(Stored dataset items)

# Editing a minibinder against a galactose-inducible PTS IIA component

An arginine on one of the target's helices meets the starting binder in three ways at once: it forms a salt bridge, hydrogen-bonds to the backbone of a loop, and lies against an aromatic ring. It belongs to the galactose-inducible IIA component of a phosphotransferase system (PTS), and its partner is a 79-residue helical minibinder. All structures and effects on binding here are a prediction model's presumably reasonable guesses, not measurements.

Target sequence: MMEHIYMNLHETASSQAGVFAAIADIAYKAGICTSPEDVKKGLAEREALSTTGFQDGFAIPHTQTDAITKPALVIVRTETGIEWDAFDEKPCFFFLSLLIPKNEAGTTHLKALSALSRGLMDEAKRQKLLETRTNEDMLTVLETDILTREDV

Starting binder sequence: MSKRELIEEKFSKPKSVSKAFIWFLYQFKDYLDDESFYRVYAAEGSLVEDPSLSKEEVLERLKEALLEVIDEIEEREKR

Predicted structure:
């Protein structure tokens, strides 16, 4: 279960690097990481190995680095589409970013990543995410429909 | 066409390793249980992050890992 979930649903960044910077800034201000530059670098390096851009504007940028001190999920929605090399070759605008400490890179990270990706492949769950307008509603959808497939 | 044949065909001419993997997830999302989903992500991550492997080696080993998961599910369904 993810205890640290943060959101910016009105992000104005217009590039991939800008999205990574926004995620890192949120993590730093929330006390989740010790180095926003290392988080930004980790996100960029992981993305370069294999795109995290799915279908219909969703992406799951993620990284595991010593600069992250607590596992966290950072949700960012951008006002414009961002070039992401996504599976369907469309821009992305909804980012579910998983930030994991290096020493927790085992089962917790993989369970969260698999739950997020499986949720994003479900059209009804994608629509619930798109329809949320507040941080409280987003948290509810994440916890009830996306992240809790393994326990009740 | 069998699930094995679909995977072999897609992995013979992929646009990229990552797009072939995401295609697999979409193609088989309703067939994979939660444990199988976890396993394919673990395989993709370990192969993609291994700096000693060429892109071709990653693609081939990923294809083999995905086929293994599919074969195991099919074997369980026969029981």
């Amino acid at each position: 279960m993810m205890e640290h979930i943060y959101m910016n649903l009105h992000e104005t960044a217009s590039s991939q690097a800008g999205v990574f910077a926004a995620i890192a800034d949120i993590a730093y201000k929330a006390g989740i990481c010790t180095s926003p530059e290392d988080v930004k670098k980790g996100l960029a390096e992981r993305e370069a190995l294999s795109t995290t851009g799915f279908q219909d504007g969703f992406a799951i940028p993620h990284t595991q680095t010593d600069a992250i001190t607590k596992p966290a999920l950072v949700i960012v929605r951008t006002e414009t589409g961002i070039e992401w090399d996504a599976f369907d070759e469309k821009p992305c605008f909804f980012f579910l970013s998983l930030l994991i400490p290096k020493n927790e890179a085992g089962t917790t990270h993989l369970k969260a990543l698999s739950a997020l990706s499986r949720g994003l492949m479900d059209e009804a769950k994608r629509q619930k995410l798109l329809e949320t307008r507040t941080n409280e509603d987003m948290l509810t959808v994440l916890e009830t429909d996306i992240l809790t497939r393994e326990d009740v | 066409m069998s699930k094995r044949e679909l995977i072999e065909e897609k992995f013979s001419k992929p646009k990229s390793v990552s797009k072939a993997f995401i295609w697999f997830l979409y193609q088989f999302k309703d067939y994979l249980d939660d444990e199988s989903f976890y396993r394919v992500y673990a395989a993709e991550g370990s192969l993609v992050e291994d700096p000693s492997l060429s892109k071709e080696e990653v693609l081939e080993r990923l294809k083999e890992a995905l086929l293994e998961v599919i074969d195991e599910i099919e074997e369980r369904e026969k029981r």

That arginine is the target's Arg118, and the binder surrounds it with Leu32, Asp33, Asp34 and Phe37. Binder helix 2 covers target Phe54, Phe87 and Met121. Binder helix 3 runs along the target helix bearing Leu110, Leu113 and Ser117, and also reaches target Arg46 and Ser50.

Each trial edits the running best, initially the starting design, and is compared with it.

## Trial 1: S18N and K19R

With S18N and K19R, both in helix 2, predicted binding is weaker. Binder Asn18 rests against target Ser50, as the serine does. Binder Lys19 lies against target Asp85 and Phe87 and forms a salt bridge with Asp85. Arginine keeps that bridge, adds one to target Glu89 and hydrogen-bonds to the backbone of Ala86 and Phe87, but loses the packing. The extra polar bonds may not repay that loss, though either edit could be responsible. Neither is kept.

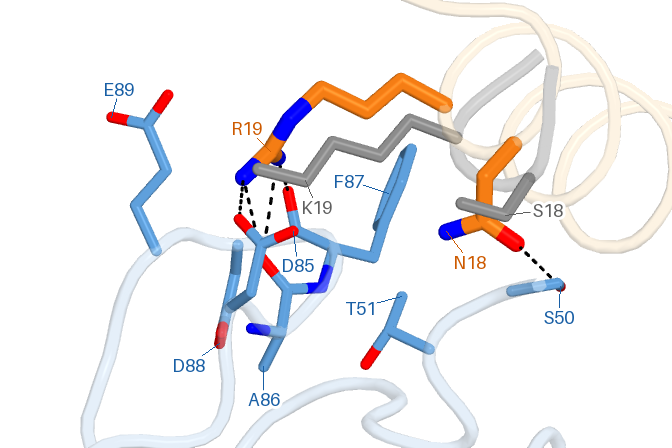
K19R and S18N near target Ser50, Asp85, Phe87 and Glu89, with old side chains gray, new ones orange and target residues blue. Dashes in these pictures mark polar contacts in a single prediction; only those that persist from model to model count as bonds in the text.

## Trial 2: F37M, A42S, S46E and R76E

What you are asked to do: Extract exactly the lines from the one containing "With S18N and" through the last line of the records above, both included, and leave out the pictures.

Completed exercise:
With S18N and K19R, both in helix 2, predicted binding is weaker. Binder Asn18 rests against target Ser50, as the serine does. Binder Lys19 lies against target Asp85 and Phe87 and forms a salt bridge with Asp85. Arginine keeps that bridge, adds one to target Glu89 and hydrogen-bonds to the backbone of Ala86 and Phe87, but loses the packing. The extra polar bonds may not repay that loss, though either edit could be responsible. Neither is kept.

K19R and S18N near target Ser50, Asp85, Phe87 and Glu89, with old side chains gray, new ones orange and target residues blue. Dashes in these pictures mark polar contacts in a single prediction; only those that persist from model to model count as bonds in the text.

## Trial 2: F37M, A42S, S46E and R76E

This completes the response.